В мифосемиотическом совершении наблюдаются такие различные процессы, которым, кажется, свойственна неукоснительность и последовательность, по крайней мере, если рассматривать историю в крупных чертах. Таково необратимое вымывание всего как бы непосредственно данного — так что со временем все большее количество верований, мнений, суждений, данностей подвергается сомнению, критике и уже не существует как простые данности. Другой такой процесс прямо затрагивает человека в его коренном взаимоотношении с миром (т. е. вообще со всем бытием, со «всем», с чем встречается человек, в том числе и сам человек же) — это неуклонный процесс интериоризации, — процесс, при котором различные содержания мира обнаруживаются как принадлежащие человеку, человеческой личности, как зависящие от нее и направляемые ею, как коренящиеся в ней, как внутреннее человеческое достояние. Этот процесс интериоризации мира можно, разумеется, интерпретировать в различных терминах; с ним, заметим, взаимосвязаны и столь драматично складывающиеся отношения человека с природой постольку, поскольку объективизация природы, противопоставление ее человеку как чего-то чуждого по своему существу одновременно означает освоение, т. е. нечто подобное присвоению ее в качестве — скажем так — периферийной собственности на границе своего и чужого.
Для историко-культурных исследований представляет собой основную трудность и встает сейчас как настоятельнейшая, наконец назревшая проблема реконструкции прошлых фаз, состояний человека — так сказать, «недоинтериоризированных» (относительно современного положения) его культурных состояний. Изучение таких состояний всецело принадлежит историческим дисциплинам, поскольку все эти проблемы относятся к мифосемиозису и все процессы протекают «в рамках» (если можно говорить о «рамках» всеохватного) мифосемиотического совершения. Врачу бывает необходимо установить «объективное» со-
стояние здоровья пациента в отличие от его самочувствия, поскольку ощущения могут обманывать больного; это совершенно оправданно. Однако если существует наука, которая занята историческим материалом и которая стремится уяснить для себя нечто объективное в этом материале, минуя «самочувствие* людей прошлого, то вполне возможно, что такая историческая дисциплина тоже вполне оправданна и ей есть что делать в истории, но она лежит в стороне от любых историко-культурных исследований. Потому что для этих последних материал и начинает существовать лишь тогда, когда берутся и исследуются, когда принимаются всерьез все высказывания человека прошлого о своем самочувствии, самоощущении и самопонимании, все его самовыражения и самовыявления в слове и в знаке. Если говорить упрощенно, то образ эпохи складывается из ее «объективности* и ее самоистолкования; но только то и другое уже неразделимо, и «объективность» невычленима из потока самоистолкования.

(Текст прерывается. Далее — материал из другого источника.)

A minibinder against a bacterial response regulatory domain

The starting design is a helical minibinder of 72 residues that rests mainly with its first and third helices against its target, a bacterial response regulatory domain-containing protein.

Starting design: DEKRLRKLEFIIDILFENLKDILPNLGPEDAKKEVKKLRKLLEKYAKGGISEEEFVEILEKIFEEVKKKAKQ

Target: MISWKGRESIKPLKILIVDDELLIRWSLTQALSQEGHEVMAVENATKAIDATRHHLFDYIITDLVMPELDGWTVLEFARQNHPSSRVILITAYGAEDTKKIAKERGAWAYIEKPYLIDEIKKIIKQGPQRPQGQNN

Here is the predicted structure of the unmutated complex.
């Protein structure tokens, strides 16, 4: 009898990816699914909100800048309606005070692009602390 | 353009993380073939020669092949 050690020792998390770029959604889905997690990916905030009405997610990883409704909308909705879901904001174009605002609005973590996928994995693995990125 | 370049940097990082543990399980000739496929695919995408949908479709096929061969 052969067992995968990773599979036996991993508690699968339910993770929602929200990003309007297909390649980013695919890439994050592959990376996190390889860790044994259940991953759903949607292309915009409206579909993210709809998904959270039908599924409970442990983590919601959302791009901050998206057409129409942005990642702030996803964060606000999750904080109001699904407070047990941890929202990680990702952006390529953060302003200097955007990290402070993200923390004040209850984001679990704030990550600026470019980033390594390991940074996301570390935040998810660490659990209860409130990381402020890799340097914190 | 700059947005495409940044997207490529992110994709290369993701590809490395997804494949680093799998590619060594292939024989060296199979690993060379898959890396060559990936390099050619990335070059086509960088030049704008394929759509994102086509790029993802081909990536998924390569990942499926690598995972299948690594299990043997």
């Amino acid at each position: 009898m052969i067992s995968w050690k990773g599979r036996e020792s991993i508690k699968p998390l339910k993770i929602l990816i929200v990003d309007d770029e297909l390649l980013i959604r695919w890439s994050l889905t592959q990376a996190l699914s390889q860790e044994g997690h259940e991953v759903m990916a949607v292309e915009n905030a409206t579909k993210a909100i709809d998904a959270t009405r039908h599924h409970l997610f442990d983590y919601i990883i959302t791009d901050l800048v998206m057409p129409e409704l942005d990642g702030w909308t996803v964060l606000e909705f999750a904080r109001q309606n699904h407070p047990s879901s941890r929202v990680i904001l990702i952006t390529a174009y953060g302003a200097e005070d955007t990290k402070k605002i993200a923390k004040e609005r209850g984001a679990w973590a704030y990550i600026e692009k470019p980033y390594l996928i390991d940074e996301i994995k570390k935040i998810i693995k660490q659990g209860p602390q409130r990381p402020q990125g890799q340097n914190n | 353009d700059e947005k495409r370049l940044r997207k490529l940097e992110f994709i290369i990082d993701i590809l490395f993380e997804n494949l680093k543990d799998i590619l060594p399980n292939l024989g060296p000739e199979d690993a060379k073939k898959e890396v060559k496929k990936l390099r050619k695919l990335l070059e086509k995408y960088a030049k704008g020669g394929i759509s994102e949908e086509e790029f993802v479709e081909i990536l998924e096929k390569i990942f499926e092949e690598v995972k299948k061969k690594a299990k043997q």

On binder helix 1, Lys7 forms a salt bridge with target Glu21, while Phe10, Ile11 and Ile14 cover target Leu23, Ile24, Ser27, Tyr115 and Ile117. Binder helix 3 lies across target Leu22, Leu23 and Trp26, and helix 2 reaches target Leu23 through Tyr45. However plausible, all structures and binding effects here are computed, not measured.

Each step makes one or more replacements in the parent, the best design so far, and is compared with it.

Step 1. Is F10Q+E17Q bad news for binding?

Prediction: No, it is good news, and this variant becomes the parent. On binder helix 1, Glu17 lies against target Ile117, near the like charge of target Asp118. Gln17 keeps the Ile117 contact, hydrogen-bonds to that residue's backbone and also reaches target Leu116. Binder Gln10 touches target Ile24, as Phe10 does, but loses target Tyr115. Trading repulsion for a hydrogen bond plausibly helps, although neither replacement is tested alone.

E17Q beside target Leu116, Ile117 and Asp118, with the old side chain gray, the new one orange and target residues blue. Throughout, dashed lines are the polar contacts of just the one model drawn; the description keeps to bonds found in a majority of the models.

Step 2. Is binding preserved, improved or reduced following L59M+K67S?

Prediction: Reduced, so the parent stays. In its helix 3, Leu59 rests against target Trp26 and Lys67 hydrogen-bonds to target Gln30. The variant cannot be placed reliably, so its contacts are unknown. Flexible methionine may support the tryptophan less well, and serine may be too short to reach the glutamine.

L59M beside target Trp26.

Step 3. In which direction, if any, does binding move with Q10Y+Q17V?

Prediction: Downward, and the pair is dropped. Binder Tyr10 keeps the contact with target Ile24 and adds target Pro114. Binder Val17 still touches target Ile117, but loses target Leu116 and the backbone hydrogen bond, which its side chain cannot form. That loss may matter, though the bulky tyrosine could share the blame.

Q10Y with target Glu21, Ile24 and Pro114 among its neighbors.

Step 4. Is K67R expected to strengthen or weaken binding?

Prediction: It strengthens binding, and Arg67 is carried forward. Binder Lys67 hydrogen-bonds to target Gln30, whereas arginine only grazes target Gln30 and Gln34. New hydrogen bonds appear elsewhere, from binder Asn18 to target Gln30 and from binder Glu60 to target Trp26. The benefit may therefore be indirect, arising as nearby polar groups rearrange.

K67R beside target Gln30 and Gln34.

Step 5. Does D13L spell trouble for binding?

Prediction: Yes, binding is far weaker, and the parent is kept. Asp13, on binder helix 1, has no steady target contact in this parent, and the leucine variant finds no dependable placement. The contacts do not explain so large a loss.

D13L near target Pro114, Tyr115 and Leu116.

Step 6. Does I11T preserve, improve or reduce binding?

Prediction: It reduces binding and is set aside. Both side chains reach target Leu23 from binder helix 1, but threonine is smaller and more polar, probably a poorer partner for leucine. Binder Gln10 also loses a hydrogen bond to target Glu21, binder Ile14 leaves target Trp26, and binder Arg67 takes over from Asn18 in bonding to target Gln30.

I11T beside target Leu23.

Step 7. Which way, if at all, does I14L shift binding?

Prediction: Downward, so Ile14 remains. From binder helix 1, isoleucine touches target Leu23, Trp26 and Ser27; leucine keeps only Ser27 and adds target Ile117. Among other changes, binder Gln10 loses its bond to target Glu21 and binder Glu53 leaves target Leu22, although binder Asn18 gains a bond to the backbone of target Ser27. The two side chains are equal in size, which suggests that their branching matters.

А все то, что «недоинтериоризировано», на деле не удалено от нас, но находится поблизости от нас, рядом с нашей культурой. Так, до тех пор, пока чувство или страсть овладевают человеком, это чувство или страсть не вполне принадлежат ему, они скорее существуют как данности, которые приходят к нему извне и которые существуют «вообще» и «объективно» в природе, в мире. Человек живет в окружении таких внешних сил; он, например, должен противостоять им, он падает их жертвой. Эта ситуация закрепляется во множестве оборотов речи, которые почти совершенно автоматизируются; однако когда весь такой, относящийся к прошлому и автоматически закрепленный, опыт («опыт общения с своими чувствами») приходит в действительное противоречие с более новым истолкованием человека и его чувств, такие обороты речи не могут не быть решительно потеснены или разрушены. Повесть Бенжамена Констана «Адольф» (1816) и многое в возвышенной русской лирике 1820-х годов, лирике пушкинского круга, дают, по всей вероятности, последние, причем блестящие, риторические образцы, в которых — в гармонии с новой по настроению лирической проникновенностью, в самоуглублении — отражена, быть может, и с известной заостренностью, прежняя ситуация: человек в окружении страстей! Человек в окружении идущих к нему, наступающих на него извне (своих же!) чувств — переломная для истории культуры ситуация, отражаемая в этих произведениях с наивозможной тонкостью, деликатностью.
Переносясь теперь на тысячелетия назад, мы можем быть, пожалуй, уверены в том, что те неожиданности психологического свойства, какие нам дарует XIX в., когда в нем, в его культуре начинают производить археологические раскопки, а не просто общаются с ним по памяти, подготовят нас к тому, чего следует ждать в более древние времена. Вероятно, близость тех неожиданностей, которые подстерегают нас в XIX в., подскажет нам и осторожную мысль не искать в древности чего-то невероятно далекого от нас, но и здесь рассчитывать на известную близость к привычному нам. Так, видимо, и обстоит дело.